_PROVIDED RECORDS_:
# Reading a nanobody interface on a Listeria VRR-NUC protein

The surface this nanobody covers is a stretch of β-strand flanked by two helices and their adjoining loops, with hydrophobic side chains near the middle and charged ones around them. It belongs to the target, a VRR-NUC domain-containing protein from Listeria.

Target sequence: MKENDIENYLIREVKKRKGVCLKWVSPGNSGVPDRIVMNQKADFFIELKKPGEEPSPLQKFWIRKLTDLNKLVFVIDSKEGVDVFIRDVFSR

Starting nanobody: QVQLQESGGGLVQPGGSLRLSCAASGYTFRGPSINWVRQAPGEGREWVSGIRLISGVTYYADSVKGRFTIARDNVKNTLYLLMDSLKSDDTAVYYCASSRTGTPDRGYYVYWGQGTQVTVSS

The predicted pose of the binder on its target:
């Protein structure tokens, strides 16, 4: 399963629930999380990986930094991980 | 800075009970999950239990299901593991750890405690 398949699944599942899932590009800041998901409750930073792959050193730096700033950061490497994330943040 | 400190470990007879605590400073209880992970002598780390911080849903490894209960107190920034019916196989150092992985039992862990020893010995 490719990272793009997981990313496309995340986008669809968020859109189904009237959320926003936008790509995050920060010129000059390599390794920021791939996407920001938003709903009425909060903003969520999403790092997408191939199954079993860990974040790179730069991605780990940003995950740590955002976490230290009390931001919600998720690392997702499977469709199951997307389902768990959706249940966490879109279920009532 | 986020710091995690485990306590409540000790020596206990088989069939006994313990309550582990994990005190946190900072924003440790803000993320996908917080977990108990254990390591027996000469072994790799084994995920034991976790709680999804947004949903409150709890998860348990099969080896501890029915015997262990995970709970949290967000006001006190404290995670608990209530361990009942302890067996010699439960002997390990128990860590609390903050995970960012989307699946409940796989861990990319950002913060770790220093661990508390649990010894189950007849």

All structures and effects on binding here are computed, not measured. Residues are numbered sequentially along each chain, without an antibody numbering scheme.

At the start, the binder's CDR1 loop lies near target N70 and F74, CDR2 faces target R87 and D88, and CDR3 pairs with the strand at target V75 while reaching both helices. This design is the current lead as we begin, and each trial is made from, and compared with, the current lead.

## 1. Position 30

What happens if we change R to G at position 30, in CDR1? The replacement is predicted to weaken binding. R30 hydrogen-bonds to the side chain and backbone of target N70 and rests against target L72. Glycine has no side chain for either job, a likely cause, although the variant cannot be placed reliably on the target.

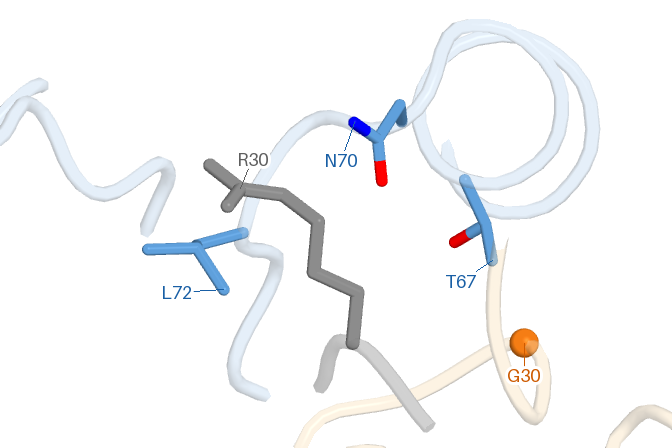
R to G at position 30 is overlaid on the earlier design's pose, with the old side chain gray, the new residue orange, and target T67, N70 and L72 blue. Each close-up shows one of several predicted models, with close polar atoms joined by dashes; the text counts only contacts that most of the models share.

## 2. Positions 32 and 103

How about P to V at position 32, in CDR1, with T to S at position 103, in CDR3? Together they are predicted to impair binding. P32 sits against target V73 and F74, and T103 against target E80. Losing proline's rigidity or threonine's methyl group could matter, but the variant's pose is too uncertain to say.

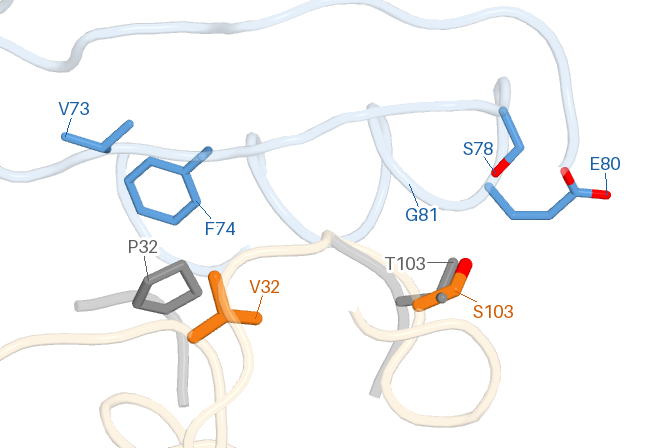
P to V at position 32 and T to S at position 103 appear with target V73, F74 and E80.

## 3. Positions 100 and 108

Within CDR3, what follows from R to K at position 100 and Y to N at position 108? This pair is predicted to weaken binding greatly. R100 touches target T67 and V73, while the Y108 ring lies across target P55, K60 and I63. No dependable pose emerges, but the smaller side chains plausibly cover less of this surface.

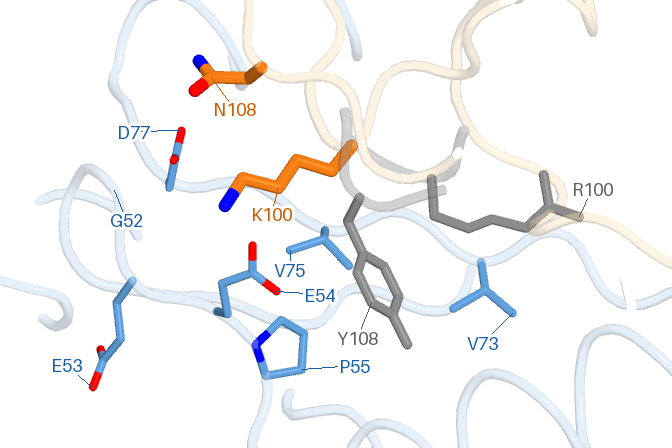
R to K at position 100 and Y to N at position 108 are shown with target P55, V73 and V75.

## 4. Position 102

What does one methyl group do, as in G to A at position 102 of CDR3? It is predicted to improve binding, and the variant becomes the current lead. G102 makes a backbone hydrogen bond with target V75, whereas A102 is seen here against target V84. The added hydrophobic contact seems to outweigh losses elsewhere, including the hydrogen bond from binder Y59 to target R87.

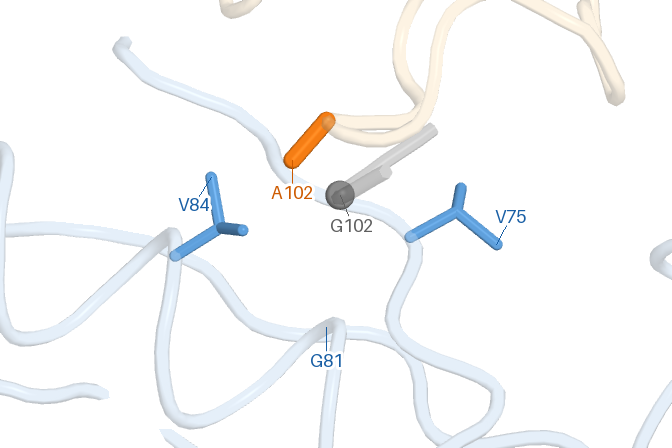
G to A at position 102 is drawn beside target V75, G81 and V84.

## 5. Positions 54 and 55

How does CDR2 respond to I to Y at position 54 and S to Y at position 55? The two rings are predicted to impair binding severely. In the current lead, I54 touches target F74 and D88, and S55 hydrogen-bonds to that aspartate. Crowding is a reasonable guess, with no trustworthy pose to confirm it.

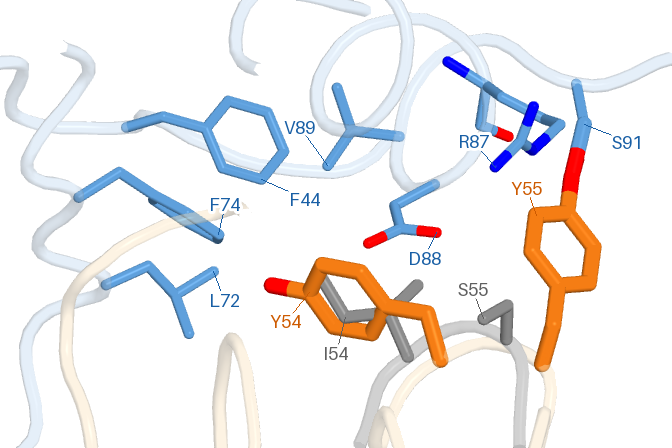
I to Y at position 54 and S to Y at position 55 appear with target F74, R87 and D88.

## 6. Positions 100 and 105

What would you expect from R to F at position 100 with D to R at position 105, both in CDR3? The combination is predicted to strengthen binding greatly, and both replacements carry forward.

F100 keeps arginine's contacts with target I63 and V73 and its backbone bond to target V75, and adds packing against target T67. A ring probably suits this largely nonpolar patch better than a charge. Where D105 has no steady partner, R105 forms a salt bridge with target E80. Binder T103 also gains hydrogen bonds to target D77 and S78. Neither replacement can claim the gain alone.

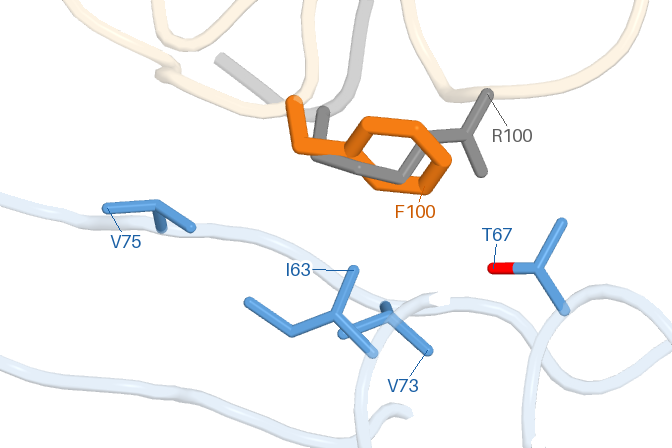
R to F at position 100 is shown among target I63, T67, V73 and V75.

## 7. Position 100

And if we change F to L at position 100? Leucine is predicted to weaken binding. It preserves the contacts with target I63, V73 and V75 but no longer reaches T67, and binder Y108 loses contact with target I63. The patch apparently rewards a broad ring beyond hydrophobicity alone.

_WORK TO COMPLETE_:
The response should repeat each record precisely and contain no pictures.

_SOLUTION BELOW_:
# Reading a nanobody interface on a Listeria VRR-NUC protein

The surface this nanobody covers is a stretch of β-strand flanked by two helices and their adjoining loops, with hydrophobic side chains near the middle and charged ones around them. It belongs to the target, a VRR-NUC domain-containing protein from Listeria.

Target sequence: MKENDIENYLIREVKKRKGVCLKWVSPGNSGVPDRIVMNQKADFFIELKKPGEEPSPLQKFWIRKLTDLNKLVFVIDSKEGVDVFIRDVFSR

Starting nanobody: QVQLQESGGGLVQPGGSLRLSCAASGYTFRGPSINWVRQAPGEGREWVSGIRLISGVTYYADSVKGRFTIARDNVKNTLYLLMDSLKSDDTAVYYCASSRTGTPDRGYYVYWGQGTQVTVSS

The predicted pose of the binder on its target:
């Protein structure tokens, strides 16, 4: 399963629930999380990986930094991980 | 800075009970999950239990299901593991750890405690 398949699944599942899932590009800041998901409750930073792959050193730096700033950061490497994330943040 | 400190470990007879605590400073209880992970002598780390911080849903490894209960107190920034019916196989150092992985039992862990020893010995 490719990272793009997981990313496309995340986008669809968020859109189904009237959320926003936008790509995050920060010129000059390599390794920021791939996407920001938003709903009425909060903003969520999403790092997408191939199954079993860990974040790179730069991605780990940003995950740590955002976490230290009390931001919600998720690392997702499977469709199951997307389902768990959706249940966490879109279920009532 | 986020710091995690485990306590409540000790020596206990088989069939006994313990309550582990994990005190946190900072924003440790803000993320996908917080977990108990254990390591027996000469072994790799084994995920034991976790709680999804947004949903409150709890998860348990099969080896501890029915015997262990995970709970949290967000006001006190404290995670608990209530361990009942302890067996010699439960002997390990128990860590609390903050995970960012989307699946409940796989861990990319950002913060770790220093661990508390649990010894189950007849």

All structures and effects on binding here are computed, not measured. Residues are numbered sequentially along each chain, without an antibody numbering scheme.

At the start, the binder's CDR1 loop lies near target N70 and F74, CDR2 faces target R87 and D88, and CDR3 pairs with the strand at target V75 while reaching both helices. This design is the current lead as we begin, and each trial is made from, and compared with, the current lead.

## 1. Position 30

What happens if we change R to G at position 30, in CDR1? The replacement is predicted to weaken binding. R30 hydrogen-bonds to the side chain and backbone of target N70 and rests against target L72. Glycine has no side chain for either job, a likely cause, although the variant cannot be placed reliably on the target.

R to G at position 30 is overlaid on the earlier design's pose, with the old side chain gray, the new residue orange, and target T67, N70 and L72 blue. Each close-up shows one of several predicted models, with close polar atoms joined by dashes; the text counts only contacts that most of the models share.

## 2. Positions 32 and 103

How about P to V at position 32, in CDR1, with T to S at position 103, in CDR3? Together they are predicted to impair binding. P32 sits against target V73 and F74, and T103 against target E80. Losing proline's rigidity or threonine's methyl group could matter, but the variant's pose is too uncertain to say.

P to V at position 32 and T to S at position 103 appear with target V73, F74 and E80.

## 3. Positions 100 and 108

Within CDR3, what follows from R to K at position 100 and Y to N at position 108? This pair is predicted to weaken binding greatly. R100 touches target T67 and V73, while the Y108 ring lies across target P55, K60 and I63. No dependable pose emerges, but the smaller side chains plausibly cover less of this surface.

R to K at position 100 and Y to N at position 108 are shown with target P55, V73 and V75.

## 4. Position 102

What does one methyl group do, as in G to A at position 102 of CDR3? It is predicted to improve binding, and the variant becomes the current lead. G102 makes a backbone hydrogen bond with target V75, whereas A102 is seen here against target V84. The added hydrophobic contact seems to outweigh losses elsewhere, including the hydrogen bond from binder Y59 to target R87.

G to A at position 102 is drawn beside target V75, G81 and V84.

## 5. Positions 54 and 55

How does CDR2 respond to I to Y at position 54 and S to Y at position 55? The two rings are predicted to impair binding severely. In the current lead, I54 touches target F74 and D88, and S55 hydrogen-bonds to that aspartate. Crowding is a reasonable guess, with no trustworthy pose to confirm it.

I to Y at position 54 and S to Y at position 55 appear with target F74, R87 and D88.

## 6. Positions 100 and 105

What would you expect from R to F at position 100 with D to R at position 105, both in CDR3? The combination is predicted to strengthen binding greatly, and both replacements carry forward.

F100 keeps arginine's contacts with target I63 and V73 and its backbone bond to target V75, and adds packing against target T67. A ring probably suits this largely nonpolar patch better than a charge. Where D105 has no steady partner, R105 forms a salt bridge with target E80. Binder T103 also gains hydrogen bonds to target D77 and S78. Neither replacement can claim the gain alone.

R to F at position 100 is shown among target I63, T67, V73 and V75.

## 7. Position 100

And if we change F to L at position 100? Leucine is predicted to weaken binding. It preserves the contacts with target I63, V73 and V75 but no longer reaches T67, and binder Y108 loses contact with target I63. The patch apparently rewards a broad ring beyond hydrophobicity alone.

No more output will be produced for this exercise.